Conflicting incident reports from MPD and FEMS prompted City Administrator Robert C. Bobb to request the OIG’s review, a 90-page assessment of the breakdown in protocol, communication and competence for emergency response. Those first responders to the scene did not notice Mr. Rosenbaum’s severe head trauma and attributed his incoherence and vomiting to intoxication. Subsequently, he was “classified as a low priority patient” and, instead of being brought to nearby Sibley Memorial Hospital, he was carted to Howard, where he was not properly triaged and was left untreated in a hallway for more than an hour.

The botched response, which the report called “an unacceptable chain of failure in the provisions of emergency medical and other services,” has led to a push for the dismissal or resignation of Fire Chief Adrian H. Thompson by Council Chairman Linda W. Cropp and council member Adrian M. Fenty, both seeking the Democratic nomination for D.C. mayor.

Chief Thompson was appointed in 2002 when his predecessor, Ronnie Few, resigned after reports surfaced that he and three of his appointees had exaggerated their resumes. Chief Thompson, a lifelong Washingtonian who began his career in the fire department in 1970 and climbed the ranks the hard way, has been criticized in the past for the city’s lackluster emergency response services as well as the Fire Cadet Program, which was temporarily suspended when several applicants lied about residency to gain acceptance to the federally funded program which targeted disadvantaged youths.

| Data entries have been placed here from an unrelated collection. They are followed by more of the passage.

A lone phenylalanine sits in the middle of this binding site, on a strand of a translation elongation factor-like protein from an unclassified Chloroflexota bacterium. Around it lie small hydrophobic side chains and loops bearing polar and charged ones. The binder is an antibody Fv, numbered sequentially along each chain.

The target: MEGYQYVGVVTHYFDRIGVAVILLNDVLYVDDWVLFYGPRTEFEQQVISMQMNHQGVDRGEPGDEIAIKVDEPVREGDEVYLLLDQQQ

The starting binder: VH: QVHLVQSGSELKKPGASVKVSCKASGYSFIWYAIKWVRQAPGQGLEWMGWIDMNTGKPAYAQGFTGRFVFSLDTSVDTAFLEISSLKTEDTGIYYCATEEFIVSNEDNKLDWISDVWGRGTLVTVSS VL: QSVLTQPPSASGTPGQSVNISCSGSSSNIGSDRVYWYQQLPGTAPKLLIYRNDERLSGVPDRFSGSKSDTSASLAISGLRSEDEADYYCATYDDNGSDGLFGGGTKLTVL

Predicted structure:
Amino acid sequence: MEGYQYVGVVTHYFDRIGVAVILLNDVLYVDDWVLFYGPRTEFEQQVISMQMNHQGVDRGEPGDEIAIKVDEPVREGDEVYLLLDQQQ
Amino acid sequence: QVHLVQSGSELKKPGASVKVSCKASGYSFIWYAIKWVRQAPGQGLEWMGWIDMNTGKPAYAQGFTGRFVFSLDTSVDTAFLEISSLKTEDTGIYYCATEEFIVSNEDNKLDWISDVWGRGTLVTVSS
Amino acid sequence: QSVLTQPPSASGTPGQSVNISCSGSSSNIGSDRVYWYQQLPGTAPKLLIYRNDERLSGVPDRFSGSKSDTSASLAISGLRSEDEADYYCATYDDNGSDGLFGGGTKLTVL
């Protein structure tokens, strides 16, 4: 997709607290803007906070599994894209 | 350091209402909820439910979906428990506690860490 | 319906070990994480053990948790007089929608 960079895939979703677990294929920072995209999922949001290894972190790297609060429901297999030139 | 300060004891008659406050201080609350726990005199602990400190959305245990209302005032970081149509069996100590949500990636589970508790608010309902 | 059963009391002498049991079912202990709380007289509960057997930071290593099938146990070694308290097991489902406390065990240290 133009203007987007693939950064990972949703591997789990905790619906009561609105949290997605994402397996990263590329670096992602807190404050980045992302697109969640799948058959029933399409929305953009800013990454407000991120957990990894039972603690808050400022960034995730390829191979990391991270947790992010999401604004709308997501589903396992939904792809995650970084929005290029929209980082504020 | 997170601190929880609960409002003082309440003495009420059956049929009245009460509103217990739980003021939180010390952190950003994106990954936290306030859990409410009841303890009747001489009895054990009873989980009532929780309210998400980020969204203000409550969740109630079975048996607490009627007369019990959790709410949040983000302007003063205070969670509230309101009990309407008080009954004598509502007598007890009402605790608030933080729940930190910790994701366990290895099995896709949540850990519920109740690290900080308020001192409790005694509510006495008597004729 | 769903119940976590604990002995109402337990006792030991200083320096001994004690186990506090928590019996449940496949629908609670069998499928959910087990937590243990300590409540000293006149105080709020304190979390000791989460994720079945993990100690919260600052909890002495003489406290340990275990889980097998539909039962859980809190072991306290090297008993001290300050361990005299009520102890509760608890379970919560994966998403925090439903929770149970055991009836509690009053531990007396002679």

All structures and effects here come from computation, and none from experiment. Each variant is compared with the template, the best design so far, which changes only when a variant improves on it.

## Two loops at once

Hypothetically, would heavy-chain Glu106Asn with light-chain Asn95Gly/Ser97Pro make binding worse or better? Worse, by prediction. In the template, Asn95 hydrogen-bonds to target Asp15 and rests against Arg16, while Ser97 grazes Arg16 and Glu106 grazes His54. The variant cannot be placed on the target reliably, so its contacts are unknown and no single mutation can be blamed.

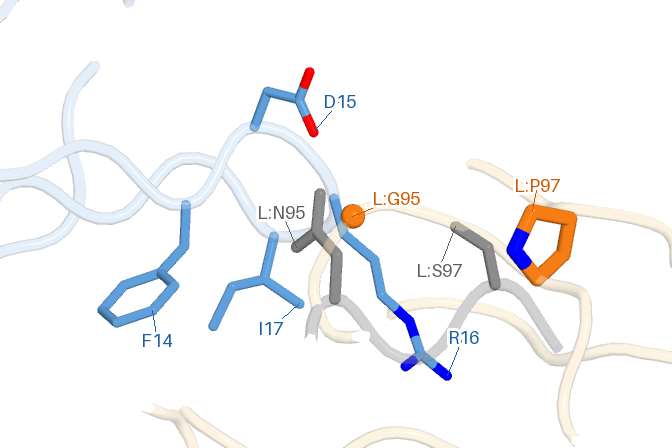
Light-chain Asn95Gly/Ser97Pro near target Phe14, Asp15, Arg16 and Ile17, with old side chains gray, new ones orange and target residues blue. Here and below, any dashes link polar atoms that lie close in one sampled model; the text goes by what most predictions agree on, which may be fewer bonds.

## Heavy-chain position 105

All of that said, no one has made a compelling case that ousting Chief Thompson at this time will do much to improve the situation. With less than seven months remaining until the end of Mayor Anthony A. Williams’ term, it would be nearly impossible to find a new fire chief, and there is no guarantee that the person’s job will be secure once Mr. Williams leaves office. Miss Cropp and Mr. Fenty’s anger seems misplaced, as the real problem lies with workers who disregard protocol. But by making noise about Chief Thompson, they attempt to show voters how assertive and proactive they can be. In reality, their proposal would merely leave the city without a fire chief.

Since Mr. Williams has expressed no intention of dismissing Chief Thompson, appointing a new fire chief will be a job for the new mayor, who will take office in January.